Sering kali, kami —karena keasyikan bermain— lupa lalu panik atau kalang kabut, karena belum mengerjakan apa yang ditugaskan oleh guru di sekolah, ibu akan menghujani kami dengan ucapan seperti itu. Yah, memang terkadang hal-hal semacam itu tidak dipersiapkan sejak awal, selagi masih banyak waktu. Dan, ketika sudah dekat atau besok adalah Hari H-nya, baru sibuk, panik, gelisah, kalang kabut, terjaga sepanjang malam, dan akhirnya besoknya bangun kesiangan.

Namun, seiring berjalannya waktu—dan, kami sudah punya tugas masing-masing. Hal yang diucapkan ibu memang benar. Setidaknya —untuk saya— sekarang, melihat atau mengamati anak-anak di sekolah tempat saya bertugas sekarang. Jadi senyum-senyum sendiri, seakan-akan saya melihat bagaimana saya dan adik-adik saya dulu.
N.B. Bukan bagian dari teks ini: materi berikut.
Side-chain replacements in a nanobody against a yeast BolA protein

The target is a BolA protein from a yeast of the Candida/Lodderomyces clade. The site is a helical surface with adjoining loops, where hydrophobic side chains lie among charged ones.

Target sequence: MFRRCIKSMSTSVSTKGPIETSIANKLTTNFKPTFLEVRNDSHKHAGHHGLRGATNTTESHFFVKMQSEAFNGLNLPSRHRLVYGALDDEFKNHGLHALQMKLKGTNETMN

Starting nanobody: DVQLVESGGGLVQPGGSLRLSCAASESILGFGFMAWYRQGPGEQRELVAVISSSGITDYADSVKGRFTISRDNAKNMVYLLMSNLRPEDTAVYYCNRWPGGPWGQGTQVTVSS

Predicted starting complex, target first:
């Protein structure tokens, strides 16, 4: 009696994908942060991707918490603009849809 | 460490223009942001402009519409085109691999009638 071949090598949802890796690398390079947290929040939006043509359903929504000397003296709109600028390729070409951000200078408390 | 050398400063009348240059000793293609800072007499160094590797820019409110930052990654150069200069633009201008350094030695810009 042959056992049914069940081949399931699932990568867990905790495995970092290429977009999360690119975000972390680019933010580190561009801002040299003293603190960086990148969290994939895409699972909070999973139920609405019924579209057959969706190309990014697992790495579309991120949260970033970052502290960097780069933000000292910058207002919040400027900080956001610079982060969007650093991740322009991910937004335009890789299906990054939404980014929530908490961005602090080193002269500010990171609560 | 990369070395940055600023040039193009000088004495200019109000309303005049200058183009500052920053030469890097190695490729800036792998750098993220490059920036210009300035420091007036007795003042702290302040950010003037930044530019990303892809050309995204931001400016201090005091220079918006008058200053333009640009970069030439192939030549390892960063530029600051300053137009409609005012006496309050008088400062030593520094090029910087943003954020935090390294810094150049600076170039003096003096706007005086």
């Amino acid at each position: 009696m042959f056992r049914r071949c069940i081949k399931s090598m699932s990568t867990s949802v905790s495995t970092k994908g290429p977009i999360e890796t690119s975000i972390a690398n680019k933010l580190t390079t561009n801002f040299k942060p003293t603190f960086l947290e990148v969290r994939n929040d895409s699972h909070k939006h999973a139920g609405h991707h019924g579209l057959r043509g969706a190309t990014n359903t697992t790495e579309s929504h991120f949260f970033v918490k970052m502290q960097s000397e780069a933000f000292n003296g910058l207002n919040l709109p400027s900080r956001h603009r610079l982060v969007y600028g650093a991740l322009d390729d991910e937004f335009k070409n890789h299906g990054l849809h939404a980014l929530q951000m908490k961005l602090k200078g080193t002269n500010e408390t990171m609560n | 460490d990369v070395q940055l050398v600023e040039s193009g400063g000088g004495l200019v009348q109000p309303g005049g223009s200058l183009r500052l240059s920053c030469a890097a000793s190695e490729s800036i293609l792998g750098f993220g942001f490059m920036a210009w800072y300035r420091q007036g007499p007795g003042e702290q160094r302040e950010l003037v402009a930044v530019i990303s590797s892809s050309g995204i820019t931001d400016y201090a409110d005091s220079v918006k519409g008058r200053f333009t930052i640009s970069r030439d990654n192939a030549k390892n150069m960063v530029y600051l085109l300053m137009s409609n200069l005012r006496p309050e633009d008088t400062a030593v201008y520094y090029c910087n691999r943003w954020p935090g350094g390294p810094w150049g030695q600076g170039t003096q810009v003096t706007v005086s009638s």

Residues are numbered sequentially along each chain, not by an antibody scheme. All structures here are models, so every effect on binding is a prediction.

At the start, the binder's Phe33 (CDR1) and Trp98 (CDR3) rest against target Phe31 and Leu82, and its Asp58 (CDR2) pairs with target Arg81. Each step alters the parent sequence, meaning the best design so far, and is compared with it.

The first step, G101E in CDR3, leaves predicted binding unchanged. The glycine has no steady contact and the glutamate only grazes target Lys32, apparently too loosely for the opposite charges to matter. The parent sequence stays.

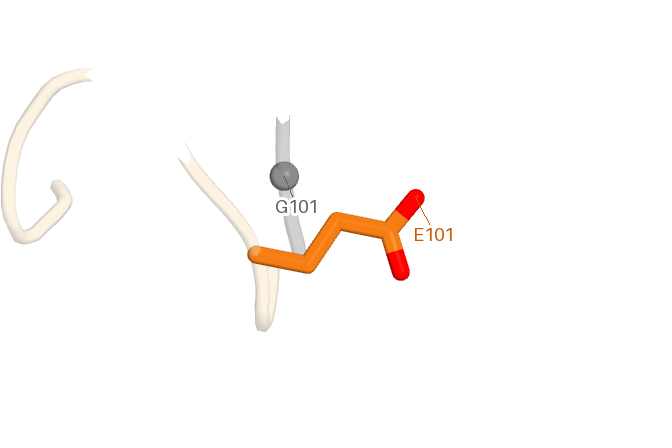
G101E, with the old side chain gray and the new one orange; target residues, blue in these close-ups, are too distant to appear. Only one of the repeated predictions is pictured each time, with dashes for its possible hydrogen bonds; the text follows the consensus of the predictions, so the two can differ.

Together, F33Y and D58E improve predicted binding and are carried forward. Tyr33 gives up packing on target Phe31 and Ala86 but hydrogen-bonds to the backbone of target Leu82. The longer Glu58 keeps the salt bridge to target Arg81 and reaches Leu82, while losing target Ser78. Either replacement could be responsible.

Kalau dalam Ilmu Sosiologi, ada yang namanya Teori Cermin Diri (Looking Glass Self) yang dikemukakan oleh Charles Horton Cooley, seorang Sosiolog dari Amerika. Dia menyatakan bahwa “Diri seseorang tumbuh dari interaksi antar masyarakat dan persepsi orang lain. Istilah ini mengacu kepada orang-orang membentuk diri berdasarkan persepsi orang lain, yang memimpin orang-orang untuk memperkuat perspektif orang lain pada diri mereka sendiri.” Dia juga membuat suatu kesimpulan dalam pernyataannya: “I am not what I think I am and I am not what you think I am; I am what I think that you think I am.”

Looking Glass Self

Ilustrasi: Looking Glass Self Theory

Jika dihubungkan dengan teori tersebut, melihat atau mengamati mereka sekarang, seperti melihat atau mengamati saya dulu (saat masih anak-anak).

Nah, apa yang Anda ingat tentang ucapan Ibu Anda?